3月の経済研究所セミナー

日時:2013年3月5日(火)16時30分~18時00分
場所:中京大学名古屋キャンパス・経済学部会議室(14号館4階)
講師:大森達也 氏 (三重中京大学現代法経学部教授)
論題:Public health expenditure, social security, and fertility

近年、公的医療支出の充実により寿命が伸びることを通じて、65歳以上の高齢者人口が増大している。寿命が伸びると、老後の生活のための蓄えが必要となり、子育てのための費用が負担できなくなる。近年の少子高齢化はこのような理由から発生しているのではないか。本報告では、公的支出の内容の変化が高齢者人口の増大を通じて出生率の低下を発生させていることを検証するために、公的医療支出と年金等の公的社会保障給付の2種類の公的支出の配分比率の変化が出生率に与える効果を経済モデルを使って検証している。

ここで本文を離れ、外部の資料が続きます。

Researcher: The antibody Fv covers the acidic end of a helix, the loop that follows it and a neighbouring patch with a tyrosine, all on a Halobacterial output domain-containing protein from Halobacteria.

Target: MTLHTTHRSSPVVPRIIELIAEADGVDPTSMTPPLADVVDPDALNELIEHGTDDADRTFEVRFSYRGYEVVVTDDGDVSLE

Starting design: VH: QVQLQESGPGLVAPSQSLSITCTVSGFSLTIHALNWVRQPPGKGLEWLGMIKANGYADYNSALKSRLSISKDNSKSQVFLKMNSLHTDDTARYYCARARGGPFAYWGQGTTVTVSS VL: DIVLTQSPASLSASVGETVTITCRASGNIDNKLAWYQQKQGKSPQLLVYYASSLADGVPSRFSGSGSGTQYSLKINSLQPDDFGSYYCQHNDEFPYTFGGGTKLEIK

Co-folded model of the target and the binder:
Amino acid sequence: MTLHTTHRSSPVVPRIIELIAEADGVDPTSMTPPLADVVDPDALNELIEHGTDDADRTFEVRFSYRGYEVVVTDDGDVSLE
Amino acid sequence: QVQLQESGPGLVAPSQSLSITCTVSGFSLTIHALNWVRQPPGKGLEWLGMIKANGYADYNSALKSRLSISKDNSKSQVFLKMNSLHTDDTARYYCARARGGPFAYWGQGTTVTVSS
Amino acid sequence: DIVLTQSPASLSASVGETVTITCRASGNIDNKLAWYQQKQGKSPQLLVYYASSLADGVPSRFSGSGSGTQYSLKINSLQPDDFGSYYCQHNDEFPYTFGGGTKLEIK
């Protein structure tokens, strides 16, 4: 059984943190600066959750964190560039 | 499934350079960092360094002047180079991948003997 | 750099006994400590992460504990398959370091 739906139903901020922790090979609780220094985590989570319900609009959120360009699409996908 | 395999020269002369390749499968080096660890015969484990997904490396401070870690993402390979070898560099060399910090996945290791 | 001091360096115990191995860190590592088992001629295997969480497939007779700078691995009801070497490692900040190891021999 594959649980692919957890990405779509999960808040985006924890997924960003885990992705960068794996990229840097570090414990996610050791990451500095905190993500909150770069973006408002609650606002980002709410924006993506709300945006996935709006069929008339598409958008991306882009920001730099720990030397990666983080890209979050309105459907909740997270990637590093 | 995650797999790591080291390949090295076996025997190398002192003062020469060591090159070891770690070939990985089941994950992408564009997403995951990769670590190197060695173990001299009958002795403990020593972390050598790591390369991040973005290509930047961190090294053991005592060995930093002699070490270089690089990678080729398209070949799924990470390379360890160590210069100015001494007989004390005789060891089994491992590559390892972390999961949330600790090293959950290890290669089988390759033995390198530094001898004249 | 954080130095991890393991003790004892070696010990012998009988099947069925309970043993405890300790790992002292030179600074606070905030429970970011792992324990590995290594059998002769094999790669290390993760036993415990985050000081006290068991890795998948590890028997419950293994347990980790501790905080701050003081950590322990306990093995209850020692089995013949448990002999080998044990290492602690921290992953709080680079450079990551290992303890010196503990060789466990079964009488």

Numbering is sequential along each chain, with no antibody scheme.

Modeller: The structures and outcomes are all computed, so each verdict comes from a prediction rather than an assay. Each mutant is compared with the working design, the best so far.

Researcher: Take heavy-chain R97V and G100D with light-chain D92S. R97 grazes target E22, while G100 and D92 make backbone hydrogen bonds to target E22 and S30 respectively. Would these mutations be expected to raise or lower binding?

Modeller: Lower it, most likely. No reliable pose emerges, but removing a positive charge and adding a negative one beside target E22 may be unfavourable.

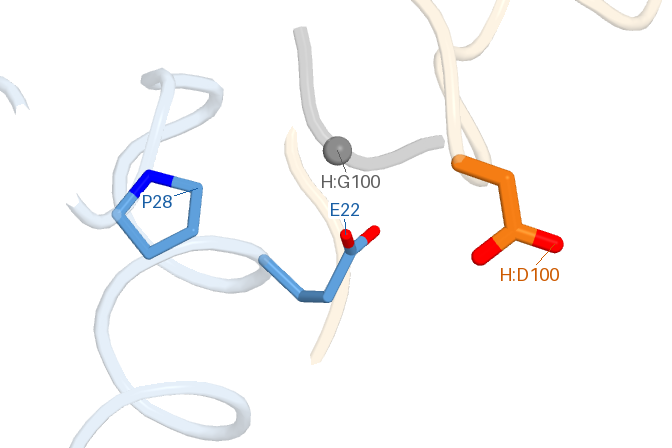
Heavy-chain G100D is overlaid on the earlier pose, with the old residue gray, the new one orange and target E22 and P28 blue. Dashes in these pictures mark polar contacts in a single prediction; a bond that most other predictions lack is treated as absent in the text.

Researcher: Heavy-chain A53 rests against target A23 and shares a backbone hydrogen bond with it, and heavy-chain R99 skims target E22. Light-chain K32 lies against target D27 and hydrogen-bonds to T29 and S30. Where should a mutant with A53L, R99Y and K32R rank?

本報告の結論は、以下の2点である。まず、社会保障給付を削減して公的医療支出を増やすことによって、出生率が低下するケースがあることが示された。次に、公的医療支出の相対的な増加によって出生率が低下するが、社会的にはそれが望ましくなることがあることが示された。出生率の低下は、解消しなくてはならない問題として常に指摘されているが、実は出生率低下は必ずしも問題ではないことが分かる。

本報告は、公的支出が長寿化を通じて少子化を引き起こしていることを指摘しているが、長寿化が少子化を発生させていることを指摘している研究は少なく、この点から本報告の意義は大きい。さらに、少子高齢化は必ずしも問題ではないということを指摘した刺激的な内容であったために、学外からの参加者を含めたセミナー参加者と活発な議論が行われた。